● **WHAT THE TASK ASKS**:
Reproduce each record exactly, but exclude every picture.
==== DATA IN THIS EXERCISE
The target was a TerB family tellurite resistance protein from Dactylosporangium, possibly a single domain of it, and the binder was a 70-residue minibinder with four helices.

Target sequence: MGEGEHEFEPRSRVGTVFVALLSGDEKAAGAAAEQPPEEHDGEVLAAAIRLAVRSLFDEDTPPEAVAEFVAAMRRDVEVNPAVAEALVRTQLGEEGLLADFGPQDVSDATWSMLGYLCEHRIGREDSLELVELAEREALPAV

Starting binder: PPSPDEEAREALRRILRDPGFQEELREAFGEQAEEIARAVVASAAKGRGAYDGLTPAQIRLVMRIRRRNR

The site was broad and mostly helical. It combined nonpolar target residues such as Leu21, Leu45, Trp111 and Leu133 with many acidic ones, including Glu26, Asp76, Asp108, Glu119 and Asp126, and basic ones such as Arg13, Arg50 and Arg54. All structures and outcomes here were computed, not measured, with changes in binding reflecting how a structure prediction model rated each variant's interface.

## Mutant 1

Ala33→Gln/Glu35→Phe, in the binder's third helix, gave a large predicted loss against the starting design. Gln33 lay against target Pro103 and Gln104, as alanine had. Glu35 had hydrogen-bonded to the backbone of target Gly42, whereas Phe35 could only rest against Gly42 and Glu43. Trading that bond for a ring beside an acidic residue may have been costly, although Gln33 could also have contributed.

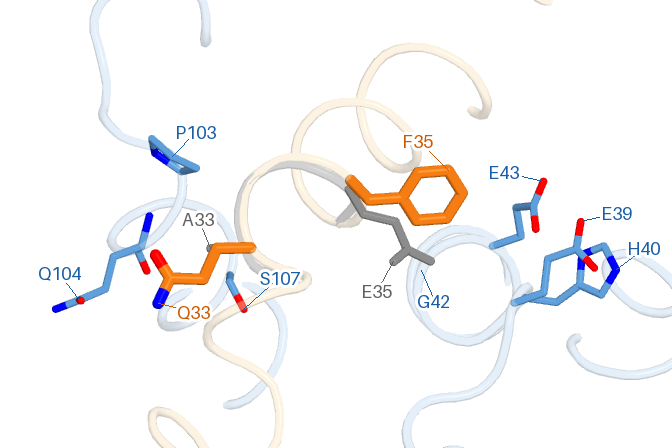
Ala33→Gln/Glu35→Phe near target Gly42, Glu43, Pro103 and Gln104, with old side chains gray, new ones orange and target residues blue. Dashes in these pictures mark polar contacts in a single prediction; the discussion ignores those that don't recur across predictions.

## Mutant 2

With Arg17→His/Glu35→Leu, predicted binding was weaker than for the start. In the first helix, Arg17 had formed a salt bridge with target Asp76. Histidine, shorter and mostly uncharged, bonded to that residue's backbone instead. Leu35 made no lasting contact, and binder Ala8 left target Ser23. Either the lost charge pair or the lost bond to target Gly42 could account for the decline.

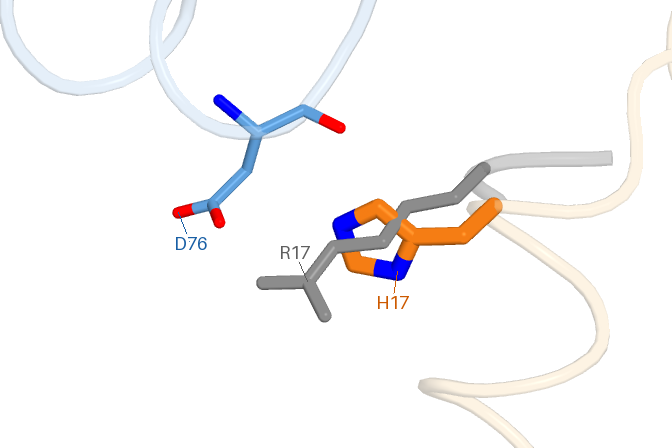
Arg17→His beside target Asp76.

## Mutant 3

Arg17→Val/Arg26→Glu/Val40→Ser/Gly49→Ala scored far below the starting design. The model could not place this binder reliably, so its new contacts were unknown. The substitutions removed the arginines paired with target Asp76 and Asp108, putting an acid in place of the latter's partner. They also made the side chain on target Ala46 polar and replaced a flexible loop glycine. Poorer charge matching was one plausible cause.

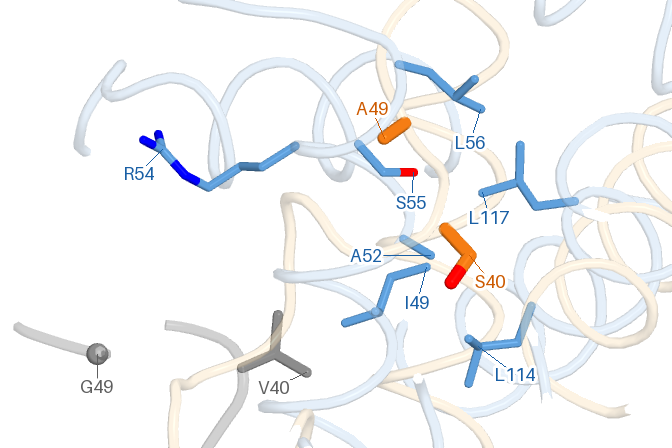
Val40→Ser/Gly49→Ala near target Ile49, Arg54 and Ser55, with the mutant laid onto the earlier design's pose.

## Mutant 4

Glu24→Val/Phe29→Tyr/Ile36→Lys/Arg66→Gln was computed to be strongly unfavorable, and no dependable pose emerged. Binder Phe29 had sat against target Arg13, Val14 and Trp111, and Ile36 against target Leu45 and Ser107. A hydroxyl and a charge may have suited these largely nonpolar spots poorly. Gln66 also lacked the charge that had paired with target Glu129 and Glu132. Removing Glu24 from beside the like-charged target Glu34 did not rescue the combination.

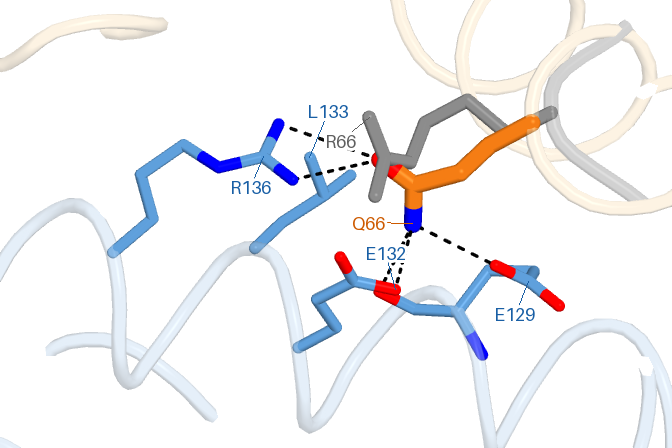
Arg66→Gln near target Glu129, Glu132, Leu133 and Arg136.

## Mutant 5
========
● **OUTPUT FOR THIS EXERCISE**:
The target was a TerB family tellurite resistance protein from Dactylosporangium, possibly a single domain of it, and the binder was a 70-residue minibinder with four helices.

Target sequence: MGEGEHEFEPRSRVGTVFVALLSGDEKAAGAAAEQPPEEHDGEVLAAAIRLAVRSLFDEDTPPEAVAEFVAAMRRDVEVNPAVAEALVRTQLGEEGLLADFGPQDVSDATWSMLGYLCEHRIGREDSLELVELAEREALPAV

Starting binder: PPSPDEEAREALRRILRDPGFQEELREAFGEQAEEIARAVVASAAKGRGAYDGLTPAQIRLVMRIRRRNR

The site was broad and mostly helical. It combined nonpolar target residues such as Leu21, Leu45, Trp111 and Leu133 with many acidic ones, including Glu26, Asp76, Asp108, Glu119 and Asp126, and basic ones such as Arg13, Arg50 and Arg54. All structures and outcomes here were computed, not measured, with changes in binding reflecting how a structure prediction model rated each variant's interface.

## Mutant 1

Ala33→Gln/Glu35→Phe, in the binder's third helix, gave a large predicted loss against the starting design. Gln33 lay against target Pro103 and Gln104, as alanine had. Glu35 had hydrogen-bonded to the backbone of target Gly42, whereas Phe35 could only rest against Gly42 and Glu43. Trading that bond for a ring beside an acidic residue may have been costly, although Gln33 could also have contributed.

Ala33→Gln/Glu35→Phe near target Gly42, Glu43, Pro103 and Gln104, with old side chains gray, new ones orange and target residues blue. Dashes in these pictures mark polar contacts in a single prediction; the discussion ignores those that don't recur across predictions.

## Mutant 2

With Arg17→His/Glu35→Leu, predicted binding was weaker than for the start. In the first helix, Arg17 had formed a salt bridge with target Asp76. Histidine, shorter and mostly uncharged, bonded to that residue's backbone instead. Leu35 made no lasting contact, and binder Ala8 left target Ser23. Either the lost charge pair or the lost bond to target Gly42 could account for the decline.

Arg17→His beside target Asp76.

## Mutant 3

Arg17→Val/Arg26→Glu/Val40→Ser/Gly49→Ala scored far below the starting design. The model could not place this binder reliably, so its new contacts were unknown. The substitutions removed the arginines paired with target Asp76 and Asp108, putting an acid in place of the latter's partner. They also made the side chain on target Ala46 polar and replaced a flexible loop glycine. Poorer charge matching was one plausible cause.

Val40→Ser/Gly49→Ala near target Ile49, Arg54 and Ser55, with the mutant laid onto the earlier design's pose.

## Mutant 4

Glu24→Val/Phe29→Tyr/Ile36→Lys/Arg66→Gln was computed to be strongly unfavorable, and no dependable pose emerged. Binder Phe29 had sat against target Arg13, Val14 and Trp111, and Ile36 against target Leu45 and Ser107. A hydroxyl and a charge may have suited these largely nonpolar spots poorly. Gln66 also lacked the charge that had paired with target Glu129 and Glu132. Removing Glu24 from beside the like-charged target Glu34 did not rescue the combination.

Arg66→Gln near target Glu129, Glu132, Leu133 and Arg136.

## Mutant 5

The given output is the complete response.